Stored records
##########

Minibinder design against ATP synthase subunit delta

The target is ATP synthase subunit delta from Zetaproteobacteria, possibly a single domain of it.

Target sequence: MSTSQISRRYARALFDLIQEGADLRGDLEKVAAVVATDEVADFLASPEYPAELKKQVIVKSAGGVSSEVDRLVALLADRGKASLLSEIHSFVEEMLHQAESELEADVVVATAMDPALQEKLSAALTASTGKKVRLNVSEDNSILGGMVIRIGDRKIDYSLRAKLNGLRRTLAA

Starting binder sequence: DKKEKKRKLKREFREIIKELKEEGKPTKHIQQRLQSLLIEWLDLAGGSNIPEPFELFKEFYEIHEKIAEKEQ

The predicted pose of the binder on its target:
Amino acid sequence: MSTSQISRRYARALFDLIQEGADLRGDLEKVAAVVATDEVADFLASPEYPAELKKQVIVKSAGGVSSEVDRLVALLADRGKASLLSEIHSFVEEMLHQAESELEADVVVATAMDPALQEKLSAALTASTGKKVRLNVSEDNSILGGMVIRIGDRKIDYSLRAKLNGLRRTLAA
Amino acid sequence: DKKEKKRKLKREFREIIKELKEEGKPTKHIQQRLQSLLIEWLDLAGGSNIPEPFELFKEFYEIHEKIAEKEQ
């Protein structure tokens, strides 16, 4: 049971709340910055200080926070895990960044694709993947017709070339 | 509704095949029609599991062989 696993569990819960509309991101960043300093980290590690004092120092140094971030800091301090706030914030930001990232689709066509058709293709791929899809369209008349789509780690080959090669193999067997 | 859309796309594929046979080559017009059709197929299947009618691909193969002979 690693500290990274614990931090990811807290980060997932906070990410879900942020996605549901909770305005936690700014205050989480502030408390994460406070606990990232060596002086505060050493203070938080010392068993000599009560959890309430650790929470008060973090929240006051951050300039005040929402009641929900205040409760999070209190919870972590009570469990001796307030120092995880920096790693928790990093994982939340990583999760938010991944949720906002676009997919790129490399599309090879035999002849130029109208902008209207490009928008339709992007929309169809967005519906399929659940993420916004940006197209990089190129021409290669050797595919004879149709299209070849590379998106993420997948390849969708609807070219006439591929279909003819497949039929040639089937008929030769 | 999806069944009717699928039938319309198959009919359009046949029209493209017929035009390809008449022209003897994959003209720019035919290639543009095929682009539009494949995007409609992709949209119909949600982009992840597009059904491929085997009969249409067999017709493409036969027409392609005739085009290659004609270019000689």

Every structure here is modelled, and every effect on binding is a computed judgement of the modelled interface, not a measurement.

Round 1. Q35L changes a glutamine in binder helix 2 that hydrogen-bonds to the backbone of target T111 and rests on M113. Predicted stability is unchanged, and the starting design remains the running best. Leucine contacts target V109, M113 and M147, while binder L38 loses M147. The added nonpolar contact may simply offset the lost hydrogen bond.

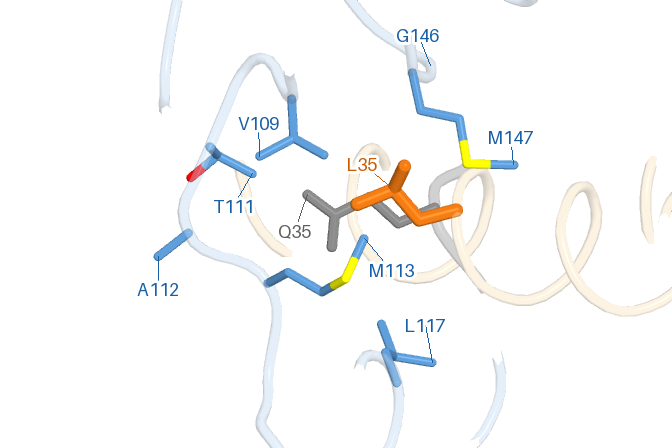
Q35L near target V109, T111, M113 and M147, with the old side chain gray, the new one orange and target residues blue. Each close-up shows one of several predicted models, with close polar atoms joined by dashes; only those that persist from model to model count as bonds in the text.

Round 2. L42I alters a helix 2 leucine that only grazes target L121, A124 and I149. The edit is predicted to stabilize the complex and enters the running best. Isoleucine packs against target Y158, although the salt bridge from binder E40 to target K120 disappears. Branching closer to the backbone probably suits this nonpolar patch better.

##########

▸ Task statement
Transcribe every entry above exactly. Omit all pictures.

▸ Solution below
Minibinder design against ATP synthase subunit delta

The target is ATP synthase subunit delta from Zetaproteobacteria, possibly a single domain of it.

Target sequence: MSTSQISRRYARALFDLIQEGADLRGDLEKVAAVVATDEVADFLASPEYPAELKKQVIVKSAGGVSSEVDRLVALLADRGKASLLSEIHSFVEEMLHQAESELEADVVVATAMDPALQEKLSAALTASTGKKVRLNVSEDNSILGGMVIRIGDRKIDYSLRAKLNGLRRTLAA

Starting binder sequence: DKKEKKRKLKREFREIIKELKEEGKPTKHIQQRLQSLLIEWLDLAGGSNIPEPFELFKEFYEIHEKIAEKEQ

The predicted pose of the binder on its target:
Amino acid sequence: MSTSQISRRYARALFDLIQEGADLRGDLEKVAAVVATDEVADFLASPEYPAELKKQVIVKSAGGVSSEVDRLVALLADRGKASLLSEIHSFVEEMLHQAESELEADVVVATAMDPALQEKLSAALTASTGKKVRLNVSEDNSILGGMVIRIGDRKIDYSLRAKLNGLRRTLAA
Amino acid sequence: DKKEKKRKLKREFREIIKELKEEGKPTKHIQQRLQSLLIEWLDLAGGSNIPEPFELFKEFYEIHEKIAEKEQ
């Protein structure tokens, strides 16, 4: 049971709340910055200080926070895990960044694709993947017709070339 | 509704095949029609599991062989 696993569990819960509309991101960043300093980290590690004092120092140094971030800091301090706030914030930001990232689709066509058709293709791929899809369209008349789509780690080959090669193999067997 | 859309796309594929046979080559017009059709197929299947009618691909193969002979 690693500290990274614990931090990811807290980060997932906070990410879900942020996605549901909770305005936690700014205050989480502030408390994460406070606990990232060596002086505060050493203070938080010392068993000599009560959890309430650790929470008060973090929240006051951050300039005040929402009641929900205040409760999070209190919870972590009570469990001796307030120092995880920096790693928790990093994982939340990583999760938010991944949720906002676009997919790129490399599309090879035999002849130029109208902008209207490009928008339709992007929309169809967005519906399929659940993420916004940006197209990089190129021409290669050797595919004879149709299209070849590379998106993420997948390849969708609807070219006439591929279909003819497949039929040639089937008929030769 | 999806069944009717699928039938319309198959009919359009046949029209493209017929035009390809008449022209003897994959003209720019035919290639543009095929682009539009494949995007409609992709949209119909949600982009992840597009059904491929085997009969249409067999017709493409036969027409392609005739085009290659004609270019000689």

Every structure here is modelled, and every effect on binding is a computed judgement of the modelled interface, not a measurement.

Round 1. Q35L changes a glutamine in binder helix 2 that hydrogen-bonds to the backbone of target T111 and rests on M113. Predicted stability is unchanged, and the starting design remains the running best. Leucine contacts target V109, M113 and M147, while binder L38 loses M147. The added nonpolar contact may simply offset the lost hydrogen bond.

Q35L near target V109, T111, M113 and M147, with the old side chain gray, the new one orange and target residues blue. Each close-up shows one of several predicted models, with close polar atoms joined by dashes; only those that persist from model to model count as bonds in the text.

Round 2. L42I alters a helix 2 leucine that only grazes target L121, A124 and I149. The edit is predicted to stabilize the complex and enters the running best. Isoleucine packs against target Y158, although the salt bridge from binder E40 to target K120 disappears. Branching closer to the backbone probably suits this nonpolar patch better.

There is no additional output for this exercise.